» What the task requires: Output the listing word for word, minus images.

» Records provided:
________

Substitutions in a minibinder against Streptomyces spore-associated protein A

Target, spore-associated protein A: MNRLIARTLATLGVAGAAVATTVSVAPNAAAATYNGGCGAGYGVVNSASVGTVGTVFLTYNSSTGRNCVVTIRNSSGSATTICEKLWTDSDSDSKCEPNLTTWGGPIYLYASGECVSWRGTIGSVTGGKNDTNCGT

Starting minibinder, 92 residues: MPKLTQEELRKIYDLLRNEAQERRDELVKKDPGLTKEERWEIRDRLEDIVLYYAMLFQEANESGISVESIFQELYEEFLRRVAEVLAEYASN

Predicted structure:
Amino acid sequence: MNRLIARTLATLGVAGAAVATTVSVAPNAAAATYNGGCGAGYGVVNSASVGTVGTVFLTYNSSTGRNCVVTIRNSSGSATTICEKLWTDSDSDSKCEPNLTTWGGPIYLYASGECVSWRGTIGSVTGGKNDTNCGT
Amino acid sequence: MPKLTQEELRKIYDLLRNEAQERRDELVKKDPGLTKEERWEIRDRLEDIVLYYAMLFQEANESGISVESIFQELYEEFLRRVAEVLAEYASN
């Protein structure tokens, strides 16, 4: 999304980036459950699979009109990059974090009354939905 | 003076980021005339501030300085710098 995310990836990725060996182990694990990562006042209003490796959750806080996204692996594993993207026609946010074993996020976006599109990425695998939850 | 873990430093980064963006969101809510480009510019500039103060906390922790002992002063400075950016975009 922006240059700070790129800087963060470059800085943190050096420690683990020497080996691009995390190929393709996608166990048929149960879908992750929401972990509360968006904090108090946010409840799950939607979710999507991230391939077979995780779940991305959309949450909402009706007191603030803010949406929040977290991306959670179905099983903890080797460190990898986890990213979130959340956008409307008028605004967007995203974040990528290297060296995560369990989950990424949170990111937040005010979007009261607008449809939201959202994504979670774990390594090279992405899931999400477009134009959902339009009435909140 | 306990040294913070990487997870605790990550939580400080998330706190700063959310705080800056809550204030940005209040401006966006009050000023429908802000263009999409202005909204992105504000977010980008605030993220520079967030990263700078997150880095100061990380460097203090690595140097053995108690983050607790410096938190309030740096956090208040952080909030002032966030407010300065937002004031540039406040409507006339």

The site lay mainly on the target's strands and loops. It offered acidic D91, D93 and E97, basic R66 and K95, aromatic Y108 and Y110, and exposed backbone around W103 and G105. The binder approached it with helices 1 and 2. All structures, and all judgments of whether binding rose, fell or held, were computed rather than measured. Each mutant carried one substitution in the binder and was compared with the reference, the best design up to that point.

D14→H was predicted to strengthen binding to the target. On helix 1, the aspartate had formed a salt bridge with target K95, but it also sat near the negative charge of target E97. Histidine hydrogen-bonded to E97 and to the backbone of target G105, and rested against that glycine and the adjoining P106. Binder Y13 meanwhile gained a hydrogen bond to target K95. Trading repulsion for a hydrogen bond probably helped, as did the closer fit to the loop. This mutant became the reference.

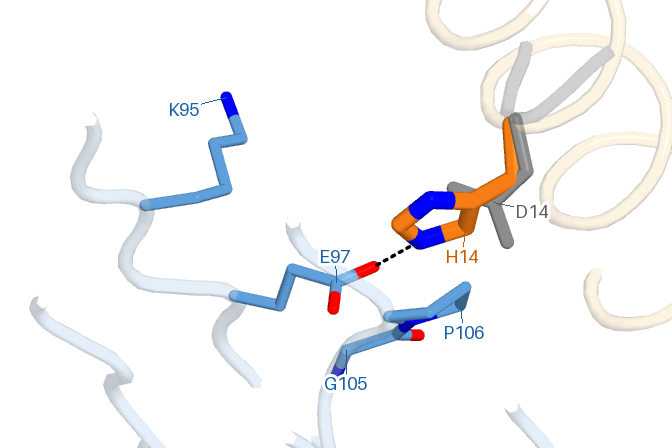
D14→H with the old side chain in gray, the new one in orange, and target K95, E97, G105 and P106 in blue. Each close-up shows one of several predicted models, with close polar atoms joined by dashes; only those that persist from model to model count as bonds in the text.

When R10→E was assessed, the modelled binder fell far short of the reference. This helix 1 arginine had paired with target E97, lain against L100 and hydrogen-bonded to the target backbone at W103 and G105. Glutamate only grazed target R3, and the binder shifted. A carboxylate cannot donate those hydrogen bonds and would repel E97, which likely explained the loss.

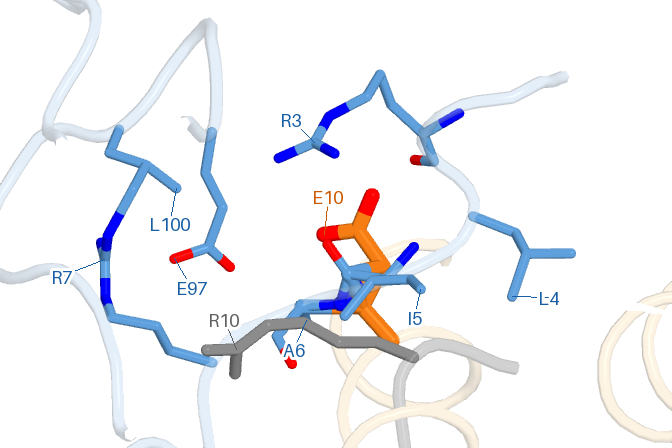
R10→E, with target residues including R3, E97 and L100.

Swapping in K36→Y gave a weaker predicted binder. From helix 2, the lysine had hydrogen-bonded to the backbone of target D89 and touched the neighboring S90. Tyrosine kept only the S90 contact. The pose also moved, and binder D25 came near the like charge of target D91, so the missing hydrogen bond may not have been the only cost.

________

» Task solution:
Substitutions in a minibinder against Streptomyces spore-associated protein A

Target, spore-associated protein A: MNRLIARTLATLGVAGAAVATTVSVAPNAAAATYNGGCGAGYGVVNSASVGTVGTVFLTYNSSTGRNCVVTIRNSSGSATTICEKLWTDSDSDSKCEPNLTTWGGPIYLYASGECVSWRGTIGSVTGGKNDTNCGT

Starting minibinder, 92 residues: MPKLTQEELRKIYDLLRNEAQERRDELVKKDPGLTKEERWEIRDRLEDIVLYYAMLFQEANESGISVESIFQELYEEFLRRVAEVLAEYASN

Predicted structure:
Amino acid sequence: MNRLIARTLATLGVAGAAVATTVSVAPNAAAATYNGGCGAGYGVVNSASVGTVGTVFLTYNSSTGRNCVVTIRNSSGSATTICEKLWTDSDSDSKCEPNLTTWGGPIYLYASGECVSWRGTIGSVTGGKNDTNCGT
Amino acid sequence: MPKLTQEELRKIYDLLRNEAQERRDELVKKDPGLTKEERWEIRDRLEDIVLYYAMLFQEANESGISVESIFQELYEEFLRRVAEVLAEYASN
């Protein structure tokens, strides 16, 4: 999304980036459950699979009109990059974090009354939905 | 003076980021005339501030300085710098 995310990836990725060996182990694990990562006042209003490796959750806080996204692996594993993207026609946010074993996020976006599109990425695998939850 | 873990430093980064963006969101809510480009510019500039103060906390922790002992002063400075950016975009 922006240059700070790129800087963060470059800085943190050096420690683990020497080996691009995390190929393709996608166990048929149960879908992750929401972990509360968006904090108090946010409840799950939607979710999507991230391939077979995780779940991305959309949450909402009706007191603030803010949406929040977290991306959670179905099983903890080797460190990898986890990213979130959340956008409307008028605004967007995203974040990528290297060296995560369990989950990424949170990111937040005010979007009261607008449809939201959202994504979670774990390594090279992405899931999400477009134009959902339009009435909140 | 306990040294913070990487997870605790990550939580400080998330706190700063959310705080800056809550204030940005209040401006966006009050000023429908802000263009999409202005909204992105504000977010980008605030993220520079967030990263700078997150880095100061990380460097203090690595140097053995108690983050607790410096938190309030740096956090208040952080909030002032966030407010300065937002004031540039406040409507006339």

The site lay mainly on the target's strands and loops. It offered acidic D91, D93 and E97, basic R66 and K95, aromatic Y108 and Y110, and exposed backbone around W103 and G105. The binder approached it with helices 1 and 2. All structures, and all judgments of whether binding rose, fell or held, were computed rather than measured. Each mutant carried one substitution in the binder and was compared with the reference, the best design up to that point.

D14→H was predicted to strengthen binding to the target. On helix 1, the aspartate had formed a salt bridge with target K95, but it also sat near the negative charge of target E97. Histidine hydrogen-bonded to E97 and to the backbone of target G105, and rested against that glycine and the adjoining P106. Binder Y13 meanwhile gained a hydrogen bond to target K95. Trading repulsion for a hydrogen bond probably helped, as did the closer fit to the loop. This mutant became the reference.

D14→H with the old side chain in gray, the new one in orange, and target K95, E97, G105 and P106 in blue. Each close-up shows one of several predicted models, with close polar atoms joined by dashes; only those that persist from model to model count as bonds in the text.

When R10→E was assessed, the modelled binder fell far short of the reference. This helix 1 arginine had paired with target E97, lain against L100 and hydrogen-bonded to the target backbone at W103 and G105. Glutamate only grazed target R3, and the binder shifted. A carboxylate cannot donate those hydrogen bonds and would repel E97, which likely explained the loss.

R10→E, with target residues including R3, E97 and L100.

Swapping in K36→Y gave a weaker predicted binder. From helix 2, the lysine had hydrogen-bonded to the backbone of target D89 and touched the neighboring S90. Tyrosine kept only the S90 contact. The pose also moved, and binder D25 came near the like charge of target D91, so the missing hydrogen bond may not have been the only cost.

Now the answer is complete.